Veredito: Escolha seu Veneno
Configurar timeouts de SAN é um exercício de gerenciamento de risco. Você está escolhendo entre dois tipos de falha:
- O Congelamento (Alta Tolerância): O sistema segura o I/O, a aplicação trava, usuários reclamam, mas nenhuma transação falha com erro. O sistema volta sozinho se o storage voltar.
- O Erro Rápido (Baixa Tolerância): O sistema mata o I/O, a aplicação recebe um
EIO(Input/Output Error), transações sofrem rollback, o cluster failover dispara.
Para ambientes modernos, cloud-native ou bancos de dados clusterizados, a opção 2 é quase sempre preferível. Um erro limpo e rápido permite recuperação automatizada. Um estado zumbi indefinido requer intervenção humana.
Ação Recomendada:
Não confie em mim. Não confie no default.
Agende uma janela de manutenção. Inicie um dd ou fio gravando no disco. Vá até o datacenter (ou console do switch) e puxe o cabo.
Cronometre com um relógio quanto tempo leva para o I/O fluir pelo segundo caminho.
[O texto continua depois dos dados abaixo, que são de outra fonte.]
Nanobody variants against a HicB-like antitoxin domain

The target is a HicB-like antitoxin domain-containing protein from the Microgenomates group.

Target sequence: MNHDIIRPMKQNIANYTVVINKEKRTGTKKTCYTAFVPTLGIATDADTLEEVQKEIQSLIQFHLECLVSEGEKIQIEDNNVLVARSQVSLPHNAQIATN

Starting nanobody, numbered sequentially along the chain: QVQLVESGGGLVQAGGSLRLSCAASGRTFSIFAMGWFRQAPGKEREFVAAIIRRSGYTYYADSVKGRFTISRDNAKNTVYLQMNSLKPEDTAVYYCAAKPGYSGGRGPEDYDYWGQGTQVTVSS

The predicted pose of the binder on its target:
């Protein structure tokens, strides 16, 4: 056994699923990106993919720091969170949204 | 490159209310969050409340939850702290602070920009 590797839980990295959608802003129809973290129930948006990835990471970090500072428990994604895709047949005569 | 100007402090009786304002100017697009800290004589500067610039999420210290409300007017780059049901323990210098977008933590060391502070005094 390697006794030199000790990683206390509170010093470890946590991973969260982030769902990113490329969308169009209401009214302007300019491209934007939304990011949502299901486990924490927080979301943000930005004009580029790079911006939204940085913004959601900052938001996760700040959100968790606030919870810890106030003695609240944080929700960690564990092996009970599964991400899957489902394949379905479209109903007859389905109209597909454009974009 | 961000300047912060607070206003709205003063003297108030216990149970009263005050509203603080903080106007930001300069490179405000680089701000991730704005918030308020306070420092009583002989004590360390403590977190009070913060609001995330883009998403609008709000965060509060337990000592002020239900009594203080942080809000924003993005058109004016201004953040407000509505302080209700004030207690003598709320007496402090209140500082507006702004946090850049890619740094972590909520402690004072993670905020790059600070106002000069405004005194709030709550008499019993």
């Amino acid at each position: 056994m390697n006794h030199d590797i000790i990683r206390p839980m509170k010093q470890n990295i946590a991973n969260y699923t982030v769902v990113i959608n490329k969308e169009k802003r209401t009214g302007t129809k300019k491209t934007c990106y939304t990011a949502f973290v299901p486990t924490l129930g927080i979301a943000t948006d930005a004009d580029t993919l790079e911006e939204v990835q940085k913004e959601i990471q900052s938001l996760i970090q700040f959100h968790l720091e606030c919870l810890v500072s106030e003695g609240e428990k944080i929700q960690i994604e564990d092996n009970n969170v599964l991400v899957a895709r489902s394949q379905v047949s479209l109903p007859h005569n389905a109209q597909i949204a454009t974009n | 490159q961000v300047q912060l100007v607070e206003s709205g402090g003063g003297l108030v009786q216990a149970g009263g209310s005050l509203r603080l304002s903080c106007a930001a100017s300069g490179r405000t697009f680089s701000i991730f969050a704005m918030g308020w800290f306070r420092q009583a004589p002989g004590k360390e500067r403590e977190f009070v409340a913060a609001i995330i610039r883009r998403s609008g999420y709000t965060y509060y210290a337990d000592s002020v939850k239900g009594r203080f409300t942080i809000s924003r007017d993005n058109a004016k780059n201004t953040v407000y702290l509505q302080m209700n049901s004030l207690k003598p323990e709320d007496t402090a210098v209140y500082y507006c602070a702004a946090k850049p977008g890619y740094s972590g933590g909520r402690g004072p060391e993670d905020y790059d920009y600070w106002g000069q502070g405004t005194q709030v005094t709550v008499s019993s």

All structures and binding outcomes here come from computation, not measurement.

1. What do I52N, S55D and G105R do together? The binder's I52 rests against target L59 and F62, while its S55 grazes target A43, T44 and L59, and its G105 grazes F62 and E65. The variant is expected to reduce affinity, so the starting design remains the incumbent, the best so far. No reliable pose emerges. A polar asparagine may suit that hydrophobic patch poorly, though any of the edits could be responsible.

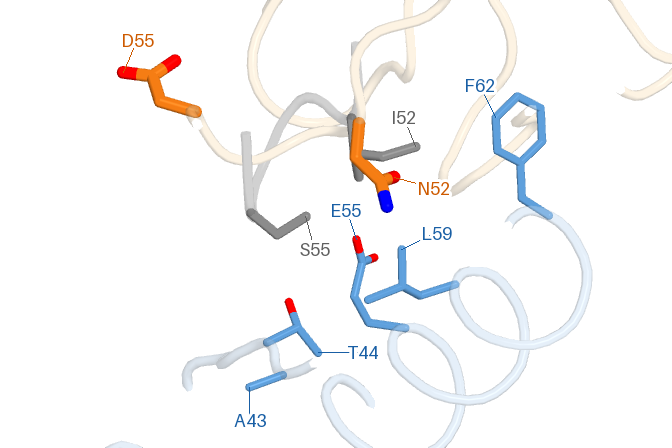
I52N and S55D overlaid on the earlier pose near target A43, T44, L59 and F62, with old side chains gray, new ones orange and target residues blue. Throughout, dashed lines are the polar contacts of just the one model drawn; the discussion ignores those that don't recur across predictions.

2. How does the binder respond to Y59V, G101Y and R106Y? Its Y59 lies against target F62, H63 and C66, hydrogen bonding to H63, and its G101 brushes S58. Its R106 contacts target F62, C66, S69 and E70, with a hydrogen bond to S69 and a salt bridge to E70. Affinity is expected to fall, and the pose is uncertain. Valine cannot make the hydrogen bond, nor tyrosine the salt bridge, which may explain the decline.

Se demorar mais de 10 segundos, você tem trabalho a fazer no multipath.conf.
A estabilidade não vem da ausência de falhas, mas da velocidade com que nos recuperamos delas.
Aprofundamento Sugerido
- ALUA (Asymmetric Logical Unit Access): Como o storage diz ao host qual caminho é "rápido" e qual é "lento", e como isso interage com seus timeouts.
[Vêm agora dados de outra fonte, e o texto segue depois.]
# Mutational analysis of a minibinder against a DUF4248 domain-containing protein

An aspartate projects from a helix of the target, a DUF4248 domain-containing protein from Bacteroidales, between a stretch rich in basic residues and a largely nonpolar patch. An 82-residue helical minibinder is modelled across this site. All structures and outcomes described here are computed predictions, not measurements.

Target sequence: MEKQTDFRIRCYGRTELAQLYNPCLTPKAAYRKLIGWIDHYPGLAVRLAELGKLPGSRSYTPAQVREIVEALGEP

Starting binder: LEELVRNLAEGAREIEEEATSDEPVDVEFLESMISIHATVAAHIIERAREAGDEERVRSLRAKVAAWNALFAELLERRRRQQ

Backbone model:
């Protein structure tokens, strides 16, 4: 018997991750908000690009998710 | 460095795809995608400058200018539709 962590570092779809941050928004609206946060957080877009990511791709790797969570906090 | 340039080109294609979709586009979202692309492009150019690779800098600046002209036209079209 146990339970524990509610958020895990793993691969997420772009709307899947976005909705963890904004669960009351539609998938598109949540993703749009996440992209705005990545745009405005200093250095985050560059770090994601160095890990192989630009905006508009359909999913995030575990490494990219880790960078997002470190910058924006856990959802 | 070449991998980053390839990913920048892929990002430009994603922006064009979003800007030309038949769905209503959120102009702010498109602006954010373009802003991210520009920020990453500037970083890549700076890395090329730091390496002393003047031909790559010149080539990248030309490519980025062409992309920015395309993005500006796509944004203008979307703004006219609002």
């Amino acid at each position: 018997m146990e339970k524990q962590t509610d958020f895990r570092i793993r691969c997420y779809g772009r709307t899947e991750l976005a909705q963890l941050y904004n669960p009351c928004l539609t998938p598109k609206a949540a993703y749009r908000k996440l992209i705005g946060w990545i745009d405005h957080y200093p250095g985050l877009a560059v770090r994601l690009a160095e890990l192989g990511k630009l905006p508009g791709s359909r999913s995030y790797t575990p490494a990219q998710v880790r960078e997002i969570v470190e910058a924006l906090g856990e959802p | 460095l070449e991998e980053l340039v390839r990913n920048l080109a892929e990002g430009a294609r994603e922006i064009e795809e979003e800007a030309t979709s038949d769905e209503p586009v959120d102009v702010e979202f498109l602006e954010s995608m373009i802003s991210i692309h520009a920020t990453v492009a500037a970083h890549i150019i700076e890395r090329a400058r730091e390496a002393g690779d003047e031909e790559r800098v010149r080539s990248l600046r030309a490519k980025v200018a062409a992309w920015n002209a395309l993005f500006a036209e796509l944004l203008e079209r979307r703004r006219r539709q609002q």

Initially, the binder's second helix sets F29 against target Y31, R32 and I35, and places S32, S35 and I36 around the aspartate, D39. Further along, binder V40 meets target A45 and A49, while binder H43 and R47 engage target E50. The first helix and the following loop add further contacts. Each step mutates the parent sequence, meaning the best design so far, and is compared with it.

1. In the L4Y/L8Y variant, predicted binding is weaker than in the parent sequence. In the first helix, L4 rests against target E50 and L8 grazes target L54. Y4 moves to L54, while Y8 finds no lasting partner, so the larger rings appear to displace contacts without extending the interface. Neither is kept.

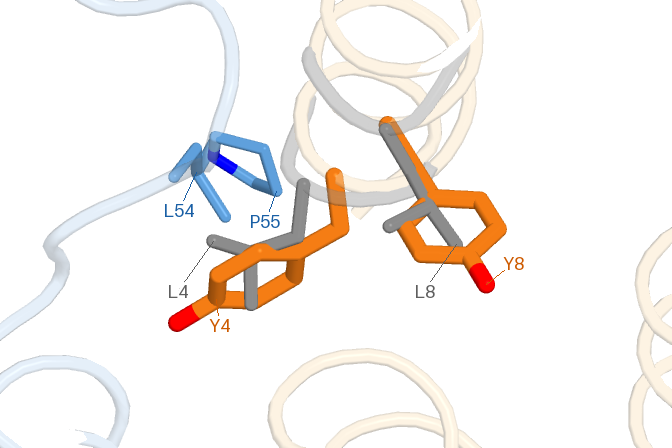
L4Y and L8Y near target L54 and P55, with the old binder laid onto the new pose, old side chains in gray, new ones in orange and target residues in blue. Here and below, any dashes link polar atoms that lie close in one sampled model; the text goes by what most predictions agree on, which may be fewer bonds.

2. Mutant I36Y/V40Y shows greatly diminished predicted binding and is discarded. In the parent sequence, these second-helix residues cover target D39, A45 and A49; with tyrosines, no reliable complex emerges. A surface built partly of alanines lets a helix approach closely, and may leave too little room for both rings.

- FC Buffer Credits: O assassino silencioso de performance em SANs de longa distância ou congestionadas.
- NVMe-oF (NVMe over Fabrics): Como o novo protocolo muda completamente esse jogo (dica: ele elimina a fila SCSI e seus timeouts legados, trazendo novos desafios de gerenciamento de fila).
Dr. Marcus 'Bitrot' Silva
Engenheiro Sênior de Armazenamento
20 anos recuperando RAIDs quebrados. Especialista em ZFS e sistemas de arquivos distribuídos. Já viu mais falhas de disco do que gostaria.